I recently started going to therapy, once every two weeks, with a therapist who seems to be relatively young and inexperienced but with an ample amount of good intention and a developed faculty for listening. She is a good person.

I do not find the sessions to be helpful for attacking emotional or personal issues; I have processed almost everything, and all that I have not processed I know exactly how. I can trace every fault of mine to the root, understand how that root was sown, and how to sever that root (or make it more bearable). I treat our sessions as time for me to ask about how humans work and as an implicit sounding board for my own ideas.

I asked her, "Is it normal for people to section off people as friends only in specific contexts?" She said yes, and she brought up the idea of a concentric circle of friendship: the people on the outside rings you only speak to for coffee, and all the interior rings progress into more depth of contact.

But how could I claim to be a friend with someone only in X context? Attention to another is not divisible. Believing such is a self-servicing platitude.

Love is the third most beautiful word. God is love and love alone, so he left us with the structures of the universe. It is far more honest to say, "I love all that God has created" than it is to say, "I love God". The former is rooted in universal justice, the latter is drenched in convenience. This is no different in our love for man. This is no different in our friendships with man.

Friendship of this nature is a beautiful thing, and it might be a miracle. It is a miracle. Life as a human being is a strange and painful one, and the brain can't help but characterize pain and strife as more significant than pleasure and joy. Every man who leaves his house for the day only thinks of his goals to achieve, not the fact that anyone, at any moment, could strike him dead as he walks past them. The fundamental orientation of being human is that of a hopeful child. That is why suffering can brand the soul and destroy the brain. That is why true friendship is a miracle: the reduced now is seen as whole.

Love in the universal justice for the other is a rare thing, and often against human nature. This is why the ultimate advice of the legendary book "How To Win Friends and Influence People" was simply to see the other person and be genuinely interested in them and their life.

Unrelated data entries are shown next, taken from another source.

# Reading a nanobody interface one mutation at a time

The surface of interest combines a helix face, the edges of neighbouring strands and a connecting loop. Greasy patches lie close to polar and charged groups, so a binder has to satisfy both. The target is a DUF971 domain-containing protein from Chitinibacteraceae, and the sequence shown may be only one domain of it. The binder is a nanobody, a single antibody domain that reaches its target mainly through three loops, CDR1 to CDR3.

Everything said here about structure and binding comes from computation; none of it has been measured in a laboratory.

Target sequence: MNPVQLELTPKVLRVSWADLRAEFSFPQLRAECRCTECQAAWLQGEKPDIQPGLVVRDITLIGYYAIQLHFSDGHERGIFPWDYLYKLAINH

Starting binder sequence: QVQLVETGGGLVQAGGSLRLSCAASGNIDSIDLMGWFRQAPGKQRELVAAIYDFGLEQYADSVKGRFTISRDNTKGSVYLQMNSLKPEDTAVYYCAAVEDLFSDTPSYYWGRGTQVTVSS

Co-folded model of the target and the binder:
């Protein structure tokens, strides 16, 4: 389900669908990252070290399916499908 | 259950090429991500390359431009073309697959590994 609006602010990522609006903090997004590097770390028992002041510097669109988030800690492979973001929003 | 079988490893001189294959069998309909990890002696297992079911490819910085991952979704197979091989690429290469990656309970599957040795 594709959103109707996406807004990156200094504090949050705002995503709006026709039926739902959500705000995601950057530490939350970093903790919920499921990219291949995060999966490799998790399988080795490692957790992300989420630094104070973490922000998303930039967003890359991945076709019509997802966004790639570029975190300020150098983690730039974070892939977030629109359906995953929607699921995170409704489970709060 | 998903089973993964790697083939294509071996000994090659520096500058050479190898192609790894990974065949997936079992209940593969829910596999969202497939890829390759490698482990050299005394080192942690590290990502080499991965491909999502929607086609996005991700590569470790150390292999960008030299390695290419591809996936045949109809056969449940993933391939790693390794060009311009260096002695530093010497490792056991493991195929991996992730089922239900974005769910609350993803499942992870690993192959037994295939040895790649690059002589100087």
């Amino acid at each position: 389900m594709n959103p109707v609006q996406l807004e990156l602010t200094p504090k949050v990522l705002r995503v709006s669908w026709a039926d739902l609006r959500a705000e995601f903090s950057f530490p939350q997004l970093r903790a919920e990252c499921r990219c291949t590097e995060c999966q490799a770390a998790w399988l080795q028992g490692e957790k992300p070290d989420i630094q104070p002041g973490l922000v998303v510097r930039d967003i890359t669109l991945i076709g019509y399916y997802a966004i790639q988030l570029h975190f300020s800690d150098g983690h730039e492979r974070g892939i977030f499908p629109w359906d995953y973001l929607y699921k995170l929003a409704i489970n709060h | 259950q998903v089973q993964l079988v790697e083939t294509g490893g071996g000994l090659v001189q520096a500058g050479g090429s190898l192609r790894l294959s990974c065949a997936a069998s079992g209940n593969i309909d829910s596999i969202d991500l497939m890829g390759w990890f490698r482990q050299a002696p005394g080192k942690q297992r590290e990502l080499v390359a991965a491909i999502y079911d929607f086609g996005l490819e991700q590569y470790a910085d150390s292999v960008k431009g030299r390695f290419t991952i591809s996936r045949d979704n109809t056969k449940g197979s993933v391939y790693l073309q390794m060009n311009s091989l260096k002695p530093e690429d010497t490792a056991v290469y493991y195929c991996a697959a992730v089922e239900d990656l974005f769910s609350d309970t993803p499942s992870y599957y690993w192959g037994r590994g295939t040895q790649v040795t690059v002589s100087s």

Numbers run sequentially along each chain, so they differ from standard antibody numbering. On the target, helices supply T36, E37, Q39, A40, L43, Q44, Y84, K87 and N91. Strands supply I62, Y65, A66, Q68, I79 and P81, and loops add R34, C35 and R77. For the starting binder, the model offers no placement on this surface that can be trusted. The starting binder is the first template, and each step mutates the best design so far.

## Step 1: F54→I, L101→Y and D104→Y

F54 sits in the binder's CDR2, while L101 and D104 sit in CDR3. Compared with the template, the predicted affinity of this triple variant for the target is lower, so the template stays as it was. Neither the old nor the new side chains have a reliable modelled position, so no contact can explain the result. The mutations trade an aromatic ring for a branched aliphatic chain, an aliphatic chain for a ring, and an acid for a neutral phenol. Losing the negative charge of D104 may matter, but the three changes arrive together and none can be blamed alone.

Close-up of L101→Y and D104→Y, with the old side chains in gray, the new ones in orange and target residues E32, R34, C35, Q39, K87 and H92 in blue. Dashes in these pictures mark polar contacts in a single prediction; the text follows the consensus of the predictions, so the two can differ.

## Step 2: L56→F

The belief that you can only see someone as a convienence hinges on a singular utilitarian premise: if no harm is done to either party, then sectioning off people is morally fine.

The orientation of our actions carry a significant, if not equal, weight to our actions. This is why a pastor once told me, "You can tell when someone is being dishonest": he implicitly understood this fact. I was young and tired of hearing someone who had never been destroyed by affliction claim he could read human nature from the pulpit. So I told my brother I was going to test his premise. I spoke to the pastor in full dishonesty but with a genuine orientation that somehow what I said was true, and his only remarks for my grandmother were, "That is an incredible young man." This is why the words "I love you" can mean either nothing or everything.

Our orientation of being towards the other is an overlooked unit of moral calculus.